Один офицер-спаги безуспешно искал себе денщика. Все солдаты, которых он к себе брал, были плохо одеты, грязны, неряшливы и совершенно не подходили для этой службы. В одно прекрасное утро является к нему молодой кавалерист-араб, очень красивый, сообразительный, с хорошей выправкой. Лейтенант взял его на пробу. Малый оказался просто находкой: расторопный, чистоплотный, молчаливый, внимательный и ловкий. Все шло прекрасно в течение недели. Затем утром, придя домой с обычной прогулки, лейтенант увидел у двери старого спаги, занятого чисткой его сапог. Лейтенант вошел в переднюю; другой спаги подметал пол. В комнате третий убирал постель. Четвертый распевал песни на конюшне. Денщик же, молодой Мохаммед, курил в это время папиросы, лежа на ковре.
Ошеломленный лейтенант подозвал одного из неожиданных заместителей своего денщика и спросил его, показывая на остальных:
— Что вы все тут делаете, черт вас возьми?
Араб сейчас же пояснил:
— Господин лейтенант, мы присланы туземным лейтенантом.
Действительно, у каждого французского офицера всегда есть соответствующий туземный офицер, который ему подчинен.
— А, туземным лейтенантом! Зачем же?
Солдат продолжал:
— Господин лейтенант нам сказал: "Ступайте к французскому офицеру и сделайте за Мохаммеда всю работу. Мохаммед не должен работать: он жена нашего офицера".
Такая утонченная предупредительность стоила туземному офицеру двух месяцев ареста.
Этот порок настолько укоренился в арабских нравах, что каждый пленный, попавший арабам в руки, немедленно бывает использован ими для наслаждения. Если мучителей много, несчастный может умереть под этой пыткой сладострастия. Судебные власти, призванные констатировать убийство, часто устанавливают также, что тело убитого после смерти было изнасиловано убийцей.

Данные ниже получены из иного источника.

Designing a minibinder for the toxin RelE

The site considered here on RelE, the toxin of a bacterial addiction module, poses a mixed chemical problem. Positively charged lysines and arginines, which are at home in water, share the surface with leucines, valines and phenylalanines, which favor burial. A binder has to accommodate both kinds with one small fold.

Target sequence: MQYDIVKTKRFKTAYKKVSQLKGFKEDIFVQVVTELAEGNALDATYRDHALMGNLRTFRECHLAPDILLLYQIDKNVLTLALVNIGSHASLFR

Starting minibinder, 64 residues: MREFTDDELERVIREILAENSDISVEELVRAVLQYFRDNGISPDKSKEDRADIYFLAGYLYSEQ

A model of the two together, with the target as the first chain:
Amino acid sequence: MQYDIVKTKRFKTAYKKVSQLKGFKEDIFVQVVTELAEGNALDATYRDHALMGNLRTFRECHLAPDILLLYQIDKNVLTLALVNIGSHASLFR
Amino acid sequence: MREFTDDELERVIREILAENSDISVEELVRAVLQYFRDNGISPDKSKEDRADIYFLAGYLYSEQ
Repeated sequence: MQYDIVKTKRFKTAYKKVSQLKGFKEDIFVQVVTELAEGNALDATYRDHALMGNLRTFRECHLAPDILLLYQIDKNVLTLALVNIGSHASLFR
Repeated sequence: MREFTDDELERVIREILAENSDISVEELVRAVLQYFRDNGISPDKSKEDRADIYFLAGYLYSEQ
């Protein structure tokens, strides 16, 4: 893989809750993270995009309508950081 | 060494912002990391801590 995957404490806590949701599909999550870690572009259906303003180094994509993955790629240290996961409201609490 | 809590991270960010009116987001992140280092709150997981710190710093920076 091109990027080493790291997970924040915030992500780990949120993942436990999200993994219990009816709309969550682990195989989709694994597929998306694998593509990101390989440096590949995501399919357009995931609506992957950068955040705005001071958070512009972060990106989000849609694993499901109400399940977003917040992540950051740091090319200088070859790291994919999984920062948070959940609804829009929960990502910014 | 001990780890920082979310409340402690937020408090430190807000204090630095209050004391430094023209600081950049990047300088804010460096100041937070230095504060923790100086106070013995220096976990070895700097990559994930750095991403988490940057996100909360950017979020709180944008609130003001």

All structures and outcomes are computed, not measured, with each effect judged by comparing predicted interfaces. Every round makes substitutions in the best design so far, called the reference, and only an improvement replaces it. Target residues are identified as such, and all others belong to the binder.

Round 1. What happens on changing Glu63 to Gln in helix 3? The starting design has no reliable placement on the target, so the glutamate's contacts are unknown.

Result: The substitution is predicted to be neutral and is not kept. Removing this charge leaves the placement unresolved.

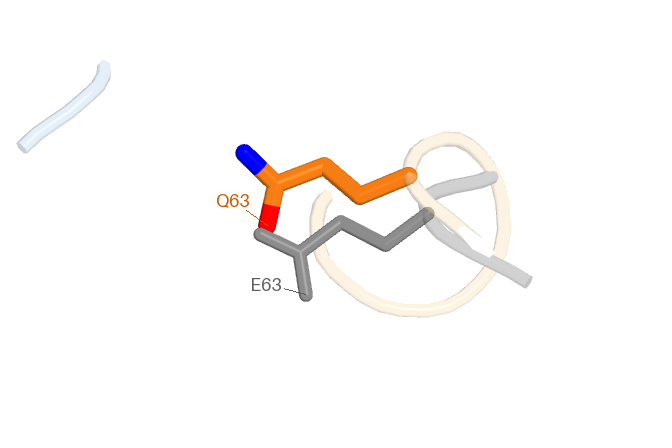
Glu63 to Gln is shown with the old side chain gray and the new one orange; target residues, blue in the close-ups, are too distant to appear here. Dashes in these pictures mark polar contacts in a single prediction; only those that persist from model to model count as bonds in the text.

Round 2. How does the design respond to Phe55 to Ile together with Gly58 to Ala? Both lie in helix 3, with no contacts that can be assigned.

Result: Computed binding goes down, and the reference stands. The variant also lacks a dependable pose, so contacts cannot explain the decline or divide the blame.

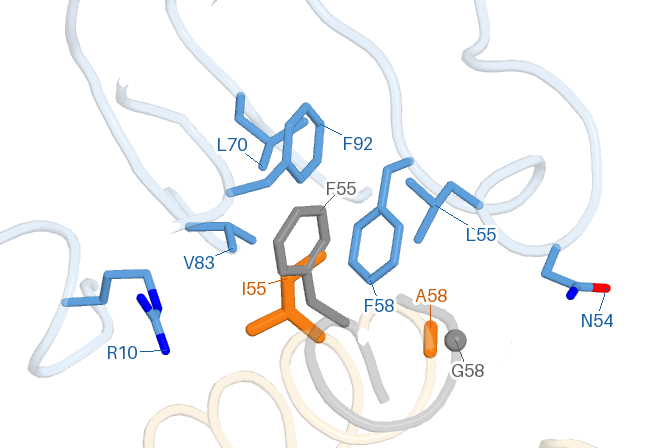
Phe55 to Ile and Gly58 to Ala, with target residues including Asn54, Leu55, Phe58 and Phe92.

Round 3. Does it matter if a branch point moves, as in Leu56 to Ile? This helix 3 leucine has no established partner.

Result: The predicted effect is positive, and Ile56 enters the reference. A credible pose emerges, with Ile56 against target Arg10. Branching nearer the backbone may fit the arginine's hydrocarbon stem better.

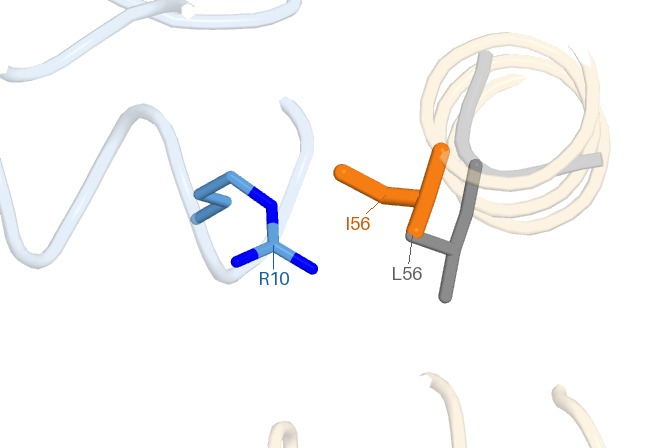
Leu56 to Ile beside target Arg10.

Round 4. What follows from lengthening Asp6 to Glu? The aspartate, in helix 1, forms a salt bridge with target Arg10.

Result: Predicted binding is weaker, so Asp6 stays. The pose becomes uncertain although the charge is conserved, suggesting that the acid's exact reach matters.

Имеются и другие случаи, весьма обычные и до такой степени отвратительные, что я не могу привести их здесь.
Спускаясь однажды вечером из Бухрари незадолго до заката солнца, я увидел трех улад-найль, двух в красном и одну в синем, стоявших среди группы мужчин, которые сидели по-восточному или лежали на земле. Женщины были похожи на дикарские божества, возвышающиеся над распростертым ниц народом.
Глаза всех были устремлены на форт Богар, туда, на высокий холм в противоположном конце пыльной долины. Все были неподвижны и внимательны, словно ожидали какого-нибудь необычайного события. У всех в руках была еще не закуренная, только что свернутая сигарета.
Вдруг над крепостью взвился белый дымок, земля слегка содрогнулась от глухого отдаленного гула, и мгновенно каждая сигарета оказалась во рту. Это французская пушка извещала побежденный народ о конце ежедневного воздержания.